Several studies assessed the effect of nicotine patches on sleep in different cohorts. In a study that assessed the effect of different doses of nicotine patches on healthy non-smokers (n = 66), the authors found that higher nicotine doses are associated with insomnia and sleep disturbances [5]. A smaller study on non-smokers (n = 12) found that nicotine patches reduced REM sleep in a dose-dependent fashion compared with placebo patches [15]. A study on heavy smokers (n = 23) compared the duration of nocturnal nicotine patch exposure on quality of sleep [14] and found that a prolonged nocturnal nicotine patch exposure improved the quality of sleep, in terms of prolonged slow-wave sleep. A previous study that assessed the factors affecting sleep quality during exam periods found that nicotine generally leads to diminished sleep quality [13].

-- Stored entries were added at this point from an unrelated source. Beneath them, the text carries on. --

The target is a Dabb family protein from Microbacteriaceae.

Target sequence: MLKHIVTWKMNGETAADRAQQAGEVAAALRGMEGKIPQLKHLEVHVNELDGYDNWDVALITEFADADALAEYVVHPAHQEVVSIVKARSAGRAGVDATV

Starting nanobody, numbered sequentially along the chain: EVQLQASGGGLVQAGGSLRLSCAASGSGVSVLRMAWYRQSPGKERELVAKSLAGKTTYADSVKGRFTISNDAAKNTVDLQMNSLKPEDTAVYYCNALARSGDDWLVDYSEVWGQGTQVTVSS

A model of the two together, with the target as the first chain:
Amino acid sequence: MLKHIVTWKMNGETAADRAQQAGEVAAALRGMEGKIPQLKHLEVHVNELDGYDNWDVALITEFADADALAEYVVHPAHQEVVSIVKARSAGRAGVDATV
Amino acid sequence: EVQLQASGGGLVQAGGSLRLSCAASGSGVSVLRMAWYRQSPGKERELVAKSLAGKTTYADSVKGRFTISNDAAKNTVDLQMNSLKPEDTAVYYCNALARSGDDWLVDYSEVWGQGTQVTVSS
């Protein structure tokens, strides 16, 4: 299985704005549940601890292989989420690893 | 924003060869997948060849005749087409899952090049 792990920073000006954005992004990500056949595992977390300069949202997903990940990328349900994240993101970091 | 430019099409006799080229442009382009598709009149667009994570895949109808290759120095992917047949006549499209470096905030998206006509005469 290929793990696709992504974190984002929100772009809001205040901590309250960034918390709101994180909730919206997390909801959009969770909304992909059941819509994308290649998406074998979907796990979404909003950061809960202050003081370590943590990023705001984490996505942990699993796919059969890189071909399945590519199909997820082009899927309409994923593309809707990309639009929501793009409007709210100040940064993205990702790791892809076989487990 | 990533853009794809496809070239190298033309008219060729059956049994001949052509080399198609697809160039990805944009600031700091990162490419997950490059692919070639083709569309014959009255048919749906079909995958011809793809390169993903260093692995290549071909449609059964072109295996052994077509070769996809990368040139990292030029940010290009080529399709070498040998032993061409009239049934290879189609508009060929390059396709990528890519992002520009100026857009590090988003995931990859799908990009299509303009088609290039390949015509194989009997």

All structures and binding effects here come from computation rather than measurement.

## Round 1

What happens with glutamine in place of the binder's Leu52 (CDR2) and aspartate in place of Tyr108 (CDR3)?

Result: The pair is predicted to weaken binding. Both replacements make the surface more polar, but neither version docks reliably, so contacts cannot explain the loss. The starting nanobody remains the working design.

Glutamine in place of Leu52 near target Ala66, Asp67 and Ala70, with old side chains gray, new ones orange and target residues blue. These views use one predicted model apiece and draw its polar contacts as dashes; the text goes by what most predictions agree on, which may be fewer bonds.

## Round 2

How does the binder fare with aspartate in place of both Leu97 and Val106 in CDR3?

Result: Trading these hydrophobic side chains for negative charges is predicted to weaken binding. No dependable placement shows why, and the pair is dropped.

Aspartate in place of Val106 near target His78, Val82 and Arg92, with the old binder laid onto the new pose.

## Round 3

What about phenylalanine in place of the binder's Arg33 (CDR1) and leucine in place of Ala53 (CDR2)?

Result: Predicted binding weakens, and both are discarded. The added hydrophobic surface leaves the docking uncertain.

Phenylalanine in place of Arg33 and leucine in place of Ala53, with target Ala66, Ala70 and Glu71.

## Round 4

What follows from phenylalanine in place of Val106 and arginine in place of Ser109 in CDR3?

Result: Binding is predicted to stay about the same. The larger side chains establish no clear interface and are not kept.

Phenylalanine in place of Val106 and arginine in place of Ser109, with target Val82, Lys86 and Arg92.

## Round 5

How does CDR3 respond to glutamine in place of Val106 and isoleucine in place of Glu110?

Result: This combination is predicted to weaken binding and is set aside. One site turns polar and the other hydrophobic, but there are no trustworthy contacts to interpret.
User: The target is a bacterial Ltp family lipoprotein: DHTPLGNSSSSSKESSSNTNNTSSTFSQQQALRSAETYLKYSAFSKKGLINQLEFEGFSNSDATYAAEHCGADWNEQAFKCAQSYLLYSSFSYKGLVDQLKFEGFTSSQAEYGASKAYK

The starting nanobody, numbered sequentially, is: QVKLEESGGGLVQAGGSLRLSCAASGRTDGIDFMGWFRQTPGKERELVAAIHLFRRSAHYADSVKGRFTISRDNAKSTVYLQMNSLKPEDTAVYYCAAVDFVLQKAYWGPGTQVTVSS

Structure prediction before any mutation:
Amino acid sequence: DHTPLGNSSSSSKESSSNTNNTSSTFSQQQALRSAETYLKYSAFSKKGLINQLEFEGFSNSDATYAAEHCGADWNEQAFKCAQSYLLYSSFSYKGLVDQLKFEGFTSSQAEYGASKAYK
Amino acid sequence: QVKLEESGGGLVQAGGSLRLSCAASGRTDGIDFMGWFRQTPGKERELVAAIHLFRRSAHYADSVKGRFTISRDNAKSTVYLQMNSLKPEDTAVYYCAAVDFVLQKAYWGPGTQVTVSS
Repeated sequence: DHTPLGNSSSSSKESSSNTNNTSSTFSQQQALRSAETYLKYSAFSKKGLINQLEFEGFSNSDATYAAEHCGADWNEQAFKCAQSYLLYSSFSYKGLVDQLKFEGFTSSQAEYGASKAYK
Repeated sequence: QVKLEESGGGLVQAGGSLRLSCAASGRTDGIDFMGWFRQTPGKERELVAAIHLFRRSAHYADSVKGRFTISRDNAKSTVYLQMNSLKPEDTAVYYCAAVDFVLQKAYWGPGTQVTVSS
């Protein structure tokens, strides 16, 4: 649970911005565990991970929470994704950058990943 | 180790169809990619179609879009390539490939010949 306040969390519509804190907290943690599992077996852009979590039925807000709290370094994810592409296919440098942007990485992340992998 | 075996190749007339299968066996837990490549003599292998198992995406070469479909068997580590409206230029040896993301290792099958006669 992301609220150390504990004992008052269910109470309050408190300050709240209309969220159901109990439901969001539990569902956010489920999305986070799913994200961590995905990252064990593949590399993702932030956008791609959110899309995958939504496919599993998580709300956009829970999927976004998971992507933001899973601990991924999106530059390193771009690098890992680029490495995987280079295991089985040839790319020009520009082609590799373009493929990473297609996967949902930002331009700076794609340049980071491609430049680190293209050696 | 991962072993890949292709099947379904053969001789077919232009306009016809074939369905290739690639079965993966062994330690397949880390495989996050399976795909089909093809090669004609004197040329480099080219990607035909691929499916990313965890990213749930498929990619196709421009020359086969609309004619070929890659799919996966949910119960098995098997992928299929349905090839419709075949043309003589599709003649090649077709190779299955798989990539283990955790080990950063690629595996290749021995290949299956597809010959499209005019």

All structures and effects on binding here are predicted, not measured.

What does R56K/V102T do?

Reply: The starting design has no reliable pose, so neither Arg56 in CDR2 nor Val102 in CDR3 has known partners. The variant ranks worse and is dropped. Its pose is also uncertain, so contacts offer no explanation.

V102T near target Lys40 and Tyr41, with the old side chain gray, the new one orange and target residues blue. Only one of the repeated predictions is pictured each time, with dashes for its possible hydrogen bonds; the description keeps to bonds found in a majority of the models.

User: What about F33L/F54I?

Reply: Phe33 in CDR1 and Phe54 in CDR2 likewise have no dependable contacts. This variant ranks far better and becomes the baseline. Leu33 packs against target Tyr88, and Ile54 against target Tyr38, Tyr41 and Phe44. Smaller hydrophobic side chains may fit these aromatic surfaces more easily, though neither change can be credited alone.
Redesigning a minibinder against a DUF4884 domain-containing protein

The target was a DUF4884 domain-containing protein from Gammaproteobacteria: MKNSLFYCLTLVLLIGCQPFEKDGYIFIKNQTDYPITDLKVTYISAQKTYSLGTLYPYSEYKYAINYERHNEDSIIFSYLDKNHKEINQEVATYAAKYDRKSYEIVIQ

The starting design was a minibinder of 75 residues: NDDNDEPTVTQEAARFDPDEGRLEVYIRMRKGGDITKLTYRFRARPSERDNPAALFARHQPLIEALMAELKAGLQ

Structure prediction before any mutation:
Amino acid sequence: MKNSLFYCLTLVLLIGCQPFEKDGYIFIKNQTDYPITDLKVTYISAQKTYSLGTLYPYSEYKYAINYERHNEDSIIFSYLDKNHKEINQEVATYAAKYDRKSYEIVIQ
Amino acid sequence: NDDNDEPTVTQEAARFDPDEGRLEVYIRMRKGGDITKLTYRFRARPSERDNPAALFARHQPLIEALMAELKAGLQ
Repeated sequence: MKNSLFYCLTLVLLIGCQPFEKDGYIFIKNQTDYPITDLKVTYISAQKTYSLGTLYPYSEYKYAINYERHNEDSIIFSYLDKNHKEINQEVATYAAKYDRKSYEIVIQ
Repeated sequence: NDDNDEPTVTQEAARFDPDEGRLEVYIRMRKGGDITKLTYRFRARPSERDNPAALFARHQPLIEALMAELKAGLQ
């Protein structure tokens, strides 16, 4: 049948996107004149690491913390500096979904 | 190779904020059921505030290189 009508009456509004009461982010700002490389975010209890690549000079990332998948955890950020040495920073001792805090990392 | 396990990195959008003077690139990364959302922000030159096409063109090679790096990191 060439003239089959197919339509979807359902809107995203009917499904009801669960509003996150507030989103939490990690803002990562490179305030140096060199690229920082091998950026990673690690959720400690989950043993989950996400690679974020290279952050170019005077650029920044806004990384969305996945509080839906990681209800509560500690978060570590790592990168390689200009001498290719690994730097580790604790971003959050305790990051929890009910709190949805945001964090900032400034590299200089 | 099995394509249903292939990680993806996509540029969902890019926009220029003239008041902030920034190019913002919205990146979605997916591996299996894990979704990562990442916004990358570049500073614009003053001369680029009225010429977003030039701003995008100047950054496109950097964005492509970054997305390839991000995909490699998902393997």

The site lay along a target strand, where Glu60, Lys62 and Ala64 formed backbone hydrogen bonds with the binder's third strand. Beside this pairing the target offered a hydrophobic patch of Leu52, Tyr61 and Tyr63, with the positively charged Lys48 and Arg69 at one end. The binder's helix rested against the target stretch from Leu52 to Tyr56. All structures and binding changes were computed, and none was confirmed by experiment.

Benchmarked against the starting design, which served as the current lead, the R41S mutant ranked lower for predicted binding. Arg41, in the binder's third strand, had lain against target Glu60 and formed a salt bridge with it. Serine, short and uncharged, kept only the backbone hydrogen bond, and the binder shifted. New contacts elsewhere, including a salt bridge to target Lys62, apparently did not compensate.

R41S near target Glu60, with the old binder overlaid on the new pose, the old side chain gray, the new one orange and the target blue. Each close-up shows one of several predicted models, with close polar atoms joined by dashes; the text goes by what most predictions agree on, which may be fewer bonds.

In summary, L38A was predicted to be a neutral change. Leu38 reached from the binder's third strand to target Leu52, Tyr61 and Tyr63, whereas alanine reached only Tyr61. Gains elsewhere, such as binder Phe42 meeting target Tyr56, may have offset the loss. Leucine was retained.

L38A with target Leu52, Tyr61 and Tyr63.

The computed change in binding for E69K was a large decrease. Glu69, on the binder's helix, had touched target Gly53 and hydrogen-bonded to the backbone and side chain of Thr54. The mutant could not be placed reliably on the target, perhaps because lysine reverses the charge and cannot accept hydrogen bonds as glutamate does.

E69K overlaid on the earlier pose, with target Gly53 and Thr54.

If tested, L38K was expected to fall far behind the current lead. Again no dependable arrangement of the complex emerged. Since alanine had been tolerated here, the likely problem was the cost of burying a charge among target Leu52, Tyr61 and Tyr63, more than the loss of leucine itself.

Sleep disturbances and poor sleep quality are known to impair different life domains affecting people’s life, where cigarette smoking has long been studied as an independent risk factor to affect sleep. In a recent population-based survey, researchers found that smokers demonstrated poorer sleep quality and more sleep disturbances compared with non-smokers [16]. A study assessing smoking intensity and sleep quality using a self-reported questionnaire found that 36% of smokers had a Pittsburgh Sleep Quality Index (PSQI) score > 5 and were therefore classified as having poor sleep quality [17]. Furthermore, in a survey done on smokers, the authors found that sleep quality was poorer on those dependent on nicotine [18]. On the other hand, quitting smoking itself may induce transient insomnia [4]; future studies should assess the effect of nicotine dose on post-abstinence insomnia.

Several limitations should be considered upon interpreting the results and their associated data. Although several measures were adopted to minimize smoking outside study settings, it will not be eliminated, which might impose an unmeasured confounding effect [6]. Moreover, the duration of the current study from the beginning to the endpoint was only 6 weeks, so further longer duration studies should be considered. The lowest nicotine dose was 0.4 mg/g, where further studies should consider assessing nicotine-free cigarettes in the future. Finally, the use of the sleep disturbances item of the Minnesota Nicotine Withdrawal Scale will yield a sub-optimal outcome compared with a dedicated sleep quality scale that assesses sleep quality multidimensionally.

Most studies assessing the effect of cigarette smoking on sleep have focused on the subjective number of cigarettes smoked per day and its relation to sleep. Although the higher the number of cigarettes smoked usually denotes a higher nicotine dose, this conclusion needed to be examined independently. Using high-quality data from a randomized controlled study, we showed that higher nicotine concentration in cigarettes was associated with more sleep disturbances compared with lower nicotine doses.